* [Exercise brief]: Reproduce the entire listing exactly as written, apart from its pictures.

* [Data under study]:
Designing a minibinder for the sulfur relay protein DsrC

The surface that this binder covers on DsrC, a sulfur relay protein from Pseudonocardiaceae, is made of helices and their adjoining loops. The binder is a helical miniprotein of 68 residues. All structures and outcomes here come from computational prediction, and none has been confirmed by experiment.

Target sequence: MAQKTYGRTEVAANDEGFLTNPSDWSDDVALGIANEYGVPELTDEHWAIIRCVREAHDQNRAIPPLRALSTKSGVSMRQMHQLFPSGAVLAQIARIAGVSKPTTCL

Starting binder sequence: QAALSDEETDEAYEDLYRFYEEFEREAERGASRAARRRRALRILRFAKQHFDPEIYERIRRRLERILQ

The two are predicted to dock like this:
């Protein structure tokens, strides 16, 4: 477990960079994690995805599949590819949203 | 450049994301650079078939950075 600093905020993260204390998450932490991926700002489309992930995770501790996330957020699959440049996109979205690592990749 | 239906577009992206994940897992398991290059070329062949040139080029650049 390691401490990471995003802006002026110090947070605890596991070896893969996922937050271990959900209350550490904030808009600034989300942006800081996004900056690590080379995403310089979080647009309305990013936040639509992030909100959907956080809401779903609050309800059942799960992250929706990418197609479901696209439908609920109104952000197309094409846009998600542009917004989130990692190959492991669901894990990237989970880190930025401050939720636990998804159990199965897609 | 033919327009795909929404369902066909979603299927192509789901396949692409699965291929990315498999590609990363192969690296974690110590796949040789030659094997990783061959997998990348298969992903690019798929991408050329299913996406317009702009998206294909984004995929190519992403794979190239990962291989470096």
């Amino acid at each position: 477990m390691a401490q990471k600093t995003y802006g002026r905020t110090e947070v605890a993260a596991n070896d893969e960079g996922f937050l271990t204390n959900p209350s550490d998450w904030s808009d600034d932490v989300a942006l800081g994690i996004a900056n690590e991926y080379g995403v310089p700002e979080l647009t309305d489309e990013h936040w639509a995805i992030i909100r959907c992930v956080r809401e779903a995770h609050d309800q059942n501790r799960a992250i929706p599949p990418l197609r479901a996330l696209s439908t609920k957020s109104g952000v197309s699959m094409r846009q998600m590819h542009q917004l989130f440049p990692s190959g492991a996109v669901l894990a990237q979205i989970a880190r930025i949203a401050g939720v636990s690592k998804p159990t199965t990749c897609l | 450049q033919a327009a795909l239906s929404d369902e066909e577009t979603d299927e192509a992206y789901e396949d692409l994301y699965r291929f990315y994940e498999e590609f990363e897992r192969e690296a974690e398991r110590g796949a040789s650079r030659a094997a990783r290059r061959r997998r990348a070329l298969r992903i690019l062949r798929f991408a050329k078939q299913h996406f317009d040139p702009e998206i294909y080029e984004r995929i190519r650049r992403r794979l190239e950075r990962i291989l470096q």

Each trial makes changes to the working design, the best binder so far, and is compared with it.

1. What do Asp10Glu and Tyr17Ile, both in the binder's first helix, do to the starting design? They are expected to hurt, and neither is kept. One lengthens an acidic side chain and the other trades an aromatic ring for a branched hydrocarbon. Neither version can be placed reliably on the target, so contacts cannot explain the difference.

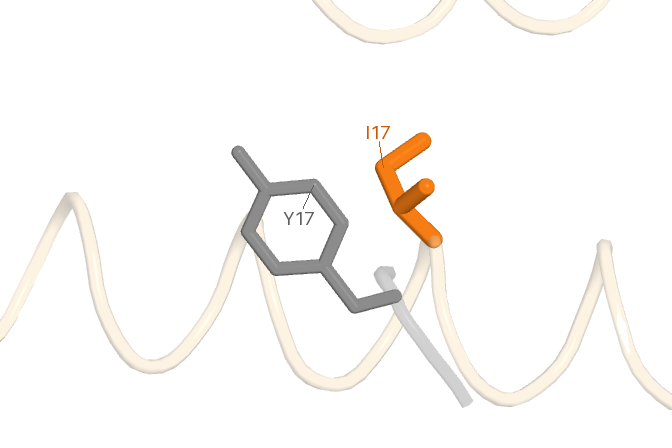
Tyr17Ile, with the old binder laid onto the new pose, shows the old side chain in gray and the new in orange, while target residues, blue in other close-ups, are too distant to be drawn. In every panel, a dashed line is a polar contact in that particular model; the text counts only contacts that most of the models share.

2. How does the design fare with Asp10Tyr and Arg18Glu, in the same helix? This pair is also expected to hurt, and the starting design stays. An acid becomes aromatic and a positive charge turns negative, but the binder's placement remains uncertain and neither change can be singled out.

* [Problem solution]:
Designing a minibinder for the sulfur relay protein DsrC

The surface that this binder covers on DsrC, a sulfur relay protein from Pseudonocardiaceae, is made of helices and their adjoining loops. The binder is a helical miniprotein of 68 residues. All structures and outcomes here come from computational prediction, and none has been confirmed by experiment.

Target sequence: MAQKTYGRTEVAANDEGFLTNPSDWSDDVALGIANEYGVPELTDEHWAIIRCVREAHDQNRAIPPLRALSTKSGVSMRQMHQLFPSGAVLAQIARIAGVSKPTTCL

Starting binder sequence: QAALSDEETDEAYEDLYRFYEEFEREAERGASRAARRRRALRILRFAKQHFDPEIYERIRRRLERILQ

The two are predicted to dock like this:
């Protein structure tokens, strides 16, 4: 477990960079994690995805599949590819949203 | 450049994301650079078939950075 600093905020993260204390998450932490991926700002489309992930995770501790996330957020699959440049996109979205690592990749 | 239906577009992206994940897992398991290059070329062949040139080029650049 390691401490990471995003802006002026110090947070605890596991070896893969996922937050271990959900209350550490904030808009600034989300942006800081996004900056690590080379995403310089979080647009309305990013936040639509992030909100959907956080809401779903609050309800059942799960992250929706990418197609479901696209439908609920109104952000197309094409846009998600542009917004989130990692190959492991669901894990990237989970880190930025401050939720636990998804159990199965897609 | 033919327009795909929404369902066909979603299927192509789901396949692409699965291929990315498999590609990363192969690296974690110590796949040789030659094997990783061959997998990348298969992903690019798929991408050329299913996406317009702009998206294909984004995929190519992403794979190239990962291989470096």
């Amino acid at each position: 477990m390691a401490q990471k600093t995003y802006g002026r905020t110090e947070v605890a993260a596991n070896d893969e960079g996922f937050l271990t204390n959900p209350s550490d998450w904030s808009d600034d932490v989300a942006l800081g994690i996004a900056n690590e991926y080379g995403v310089p700002e979080l647009t309305d489309e990013h936040w639509a995805i992030i909100r959907c992930v956080r809401e779903a995770h609050d309800q059942n501790r799960a992250i929706p599949p990418l197609r479901a996330l696209s439908t609920k957020s109104g952000v197309s699959m094409r846009q998600m590819h542009q917004l989130f440049p990692s190959g492991a996109v669901l894990a990237q979205i989970a880190r930025i949203a401050g939720v636990s690592k998804p159990t199965t990749c897609l | 450049q033919a327009a795909l239906s929404d369902e066909e577009t979603d299927e192509a992206y789901e396949d692409l994301y699965r291929f990315y994940e498999e590609f990363e897992r192969e690296a974690e398991r110590g796949a040789s650079r030659a094997a990783r290059r061959r997998r990348a070329l298969r992903i690019l062949r798929f991408a050329k078939q299913h996406f317009d040139p702009e998206i294909y080029e984004r995929i190519r650049r992403r794979l190239e950075r990962i291989l470096q």

Each trial makes changes to the working design, the best binder so far, and is compared with it.

1. What do Asp10Glu and Tyr17Ile, both in the binder's first helix, do to the starting design? They are expected to hurt, and neither is kept. One lengthens an acidic side chain and the other trades an aromatic ring for a branched hydrocarbon. Neither version can be placed reliably on the target, so contacts cannot explain the difference.

Tyr17Ile, with the old binder laid onto the new pose, shows the old side chain in gray and the new in orange, while target residues, blue in other close-ups, are too distant to be drawn. In every panel, a dashed line is a polar contact in that particular model; the text counts only contacts that most of the models share.

2. How does the design fare with Asp10Tyr and Arg18Glu, in the same helix? This pair is also expected to hurt, and the starting design stays. An acid becomes aromatic and a positive charge turns negative, but the binder's placement remains uncertain and neither change can be singled out.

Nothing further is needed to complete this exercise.